Among these entries, how many lines contain "tryptophan"? Say the number and nothing else.
──────
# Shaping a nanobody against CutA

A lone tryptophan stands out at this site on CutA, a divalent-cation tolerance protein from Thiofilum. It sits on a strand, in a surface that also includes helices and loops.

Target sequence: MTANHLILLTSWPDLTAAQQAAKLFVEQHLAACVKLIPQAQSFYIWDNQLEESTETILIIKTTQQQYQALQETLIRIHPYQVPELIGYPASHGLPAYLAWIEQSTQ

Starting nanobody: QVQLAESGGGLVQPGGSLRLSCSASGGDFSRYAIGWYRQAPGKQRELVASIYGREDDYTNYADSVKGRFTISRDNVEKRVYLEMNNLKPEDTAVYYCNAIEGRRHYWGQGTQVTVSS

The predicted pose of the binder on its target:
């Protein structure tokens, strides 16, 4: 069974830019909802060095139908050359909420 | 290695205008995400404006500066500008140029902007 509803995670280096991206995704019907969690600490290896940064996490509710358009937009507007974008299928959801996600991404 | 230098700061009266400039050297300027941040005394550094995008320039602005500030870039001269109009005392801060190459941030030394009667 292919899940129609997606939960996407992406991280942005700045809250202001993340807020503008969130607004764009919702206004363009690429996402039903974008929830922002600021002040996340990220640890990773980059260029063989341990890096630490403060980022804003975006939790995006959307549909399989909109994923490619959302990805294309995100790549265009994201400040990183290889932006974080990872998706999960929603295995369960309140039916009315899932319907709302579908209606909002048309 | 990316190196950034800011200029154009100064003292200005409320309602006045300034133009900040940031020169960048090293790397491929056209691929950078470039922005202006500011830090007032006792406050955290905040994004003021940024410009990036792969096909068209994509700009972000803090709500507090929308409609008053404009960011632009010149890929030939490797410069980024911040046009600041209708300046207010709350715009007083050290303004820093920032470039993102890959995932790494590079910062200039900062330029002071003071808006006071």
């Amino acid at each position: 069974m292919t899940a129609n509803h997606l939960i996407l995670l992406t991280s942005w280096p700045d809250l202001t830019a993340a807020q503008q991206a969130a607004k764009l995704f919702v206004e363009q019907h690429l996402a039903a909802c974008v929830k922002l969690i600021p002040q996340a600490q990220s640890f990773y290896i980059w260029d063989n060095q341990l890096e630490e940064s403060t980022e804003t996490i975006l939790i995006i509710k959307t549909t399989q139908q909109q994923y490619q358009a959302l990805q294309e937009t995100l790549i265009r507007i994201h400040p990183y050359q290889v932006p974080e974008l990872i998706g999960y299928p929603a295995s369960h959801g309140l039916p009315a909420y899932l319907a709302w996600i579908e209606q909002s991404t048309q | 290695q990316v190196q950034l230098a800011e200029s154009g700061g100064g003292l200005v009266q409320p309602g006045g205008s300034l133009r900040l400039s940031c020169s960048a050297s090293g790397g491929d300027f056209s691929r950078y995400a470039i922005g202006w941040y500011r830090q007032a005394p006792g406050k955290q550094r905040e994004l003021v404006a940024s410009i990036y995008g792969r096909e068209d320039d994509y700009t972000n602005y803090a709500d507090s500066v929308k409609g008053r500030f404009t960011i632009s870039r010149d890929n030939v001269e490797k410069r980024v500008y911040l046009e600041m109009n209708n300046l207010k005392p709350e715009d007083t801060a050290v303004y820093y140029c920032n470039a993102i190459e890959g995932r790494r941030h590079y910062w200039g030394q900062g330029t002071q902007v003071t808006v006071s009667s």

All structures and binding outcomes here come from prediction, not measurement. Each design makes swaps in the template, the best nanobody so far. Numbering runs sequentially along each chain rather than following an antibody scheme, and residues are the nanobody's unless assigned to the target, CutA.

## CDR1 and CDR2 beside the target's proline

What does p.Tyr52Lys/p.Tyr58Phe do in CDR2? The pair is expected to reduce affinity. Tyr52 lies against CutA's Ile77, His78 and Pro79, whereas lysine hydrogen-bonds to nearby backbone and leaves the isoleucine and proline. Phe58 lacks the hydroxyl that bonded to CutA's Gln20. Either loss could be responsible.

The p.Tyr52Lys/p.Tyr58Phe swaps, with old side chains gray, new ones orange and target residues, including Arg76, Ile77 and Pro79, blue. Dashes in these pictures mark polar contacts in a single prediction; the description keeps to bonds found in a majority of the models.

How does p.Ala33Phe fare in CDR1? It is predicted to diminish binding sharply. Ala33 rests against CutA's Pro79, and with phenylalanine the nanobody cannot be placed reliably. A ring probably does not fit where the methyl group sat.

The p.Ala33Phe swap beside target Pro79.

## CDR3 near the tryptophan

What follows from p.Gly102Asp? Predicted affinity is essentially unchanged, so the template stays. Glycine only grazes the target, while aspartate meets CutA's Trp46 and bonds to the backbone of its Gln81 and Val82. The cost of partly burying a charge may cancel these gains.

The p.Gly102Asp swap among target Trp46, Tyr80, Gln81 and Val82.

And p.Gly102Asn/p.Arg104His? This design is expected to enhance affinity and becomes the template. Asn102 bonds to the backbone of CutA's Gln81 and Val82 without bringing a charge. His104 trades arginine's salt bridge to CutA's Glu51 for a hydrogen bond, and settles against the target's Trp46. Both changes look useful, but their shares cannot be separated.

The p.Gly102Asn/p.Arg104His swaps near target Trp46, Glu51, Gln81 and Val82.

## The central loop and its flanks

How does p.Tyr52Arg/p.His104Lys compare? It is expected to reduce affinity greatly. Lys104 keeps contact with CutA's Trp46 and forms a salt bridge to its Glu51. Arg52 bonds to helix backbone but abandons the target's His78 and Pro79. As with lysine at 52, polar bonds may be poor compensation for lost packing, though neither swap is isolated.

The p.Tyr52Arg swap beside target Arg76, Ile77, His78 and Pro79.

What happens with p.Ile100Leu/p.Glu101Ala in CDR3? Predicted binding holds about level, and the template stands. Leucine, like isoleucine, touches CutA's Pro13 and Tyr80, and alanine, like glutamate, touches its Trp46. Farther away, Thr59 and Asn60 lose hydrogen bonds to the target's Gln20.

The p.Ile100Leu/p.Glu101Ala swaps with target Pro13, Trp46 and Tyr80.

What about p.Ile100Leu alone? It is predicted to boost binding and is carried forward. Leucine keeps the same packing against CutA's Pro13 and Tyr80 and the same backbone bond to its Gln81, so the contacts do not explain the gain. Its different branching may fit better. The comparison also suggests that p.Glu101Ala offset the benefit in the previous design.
──────
> Expected answer:
2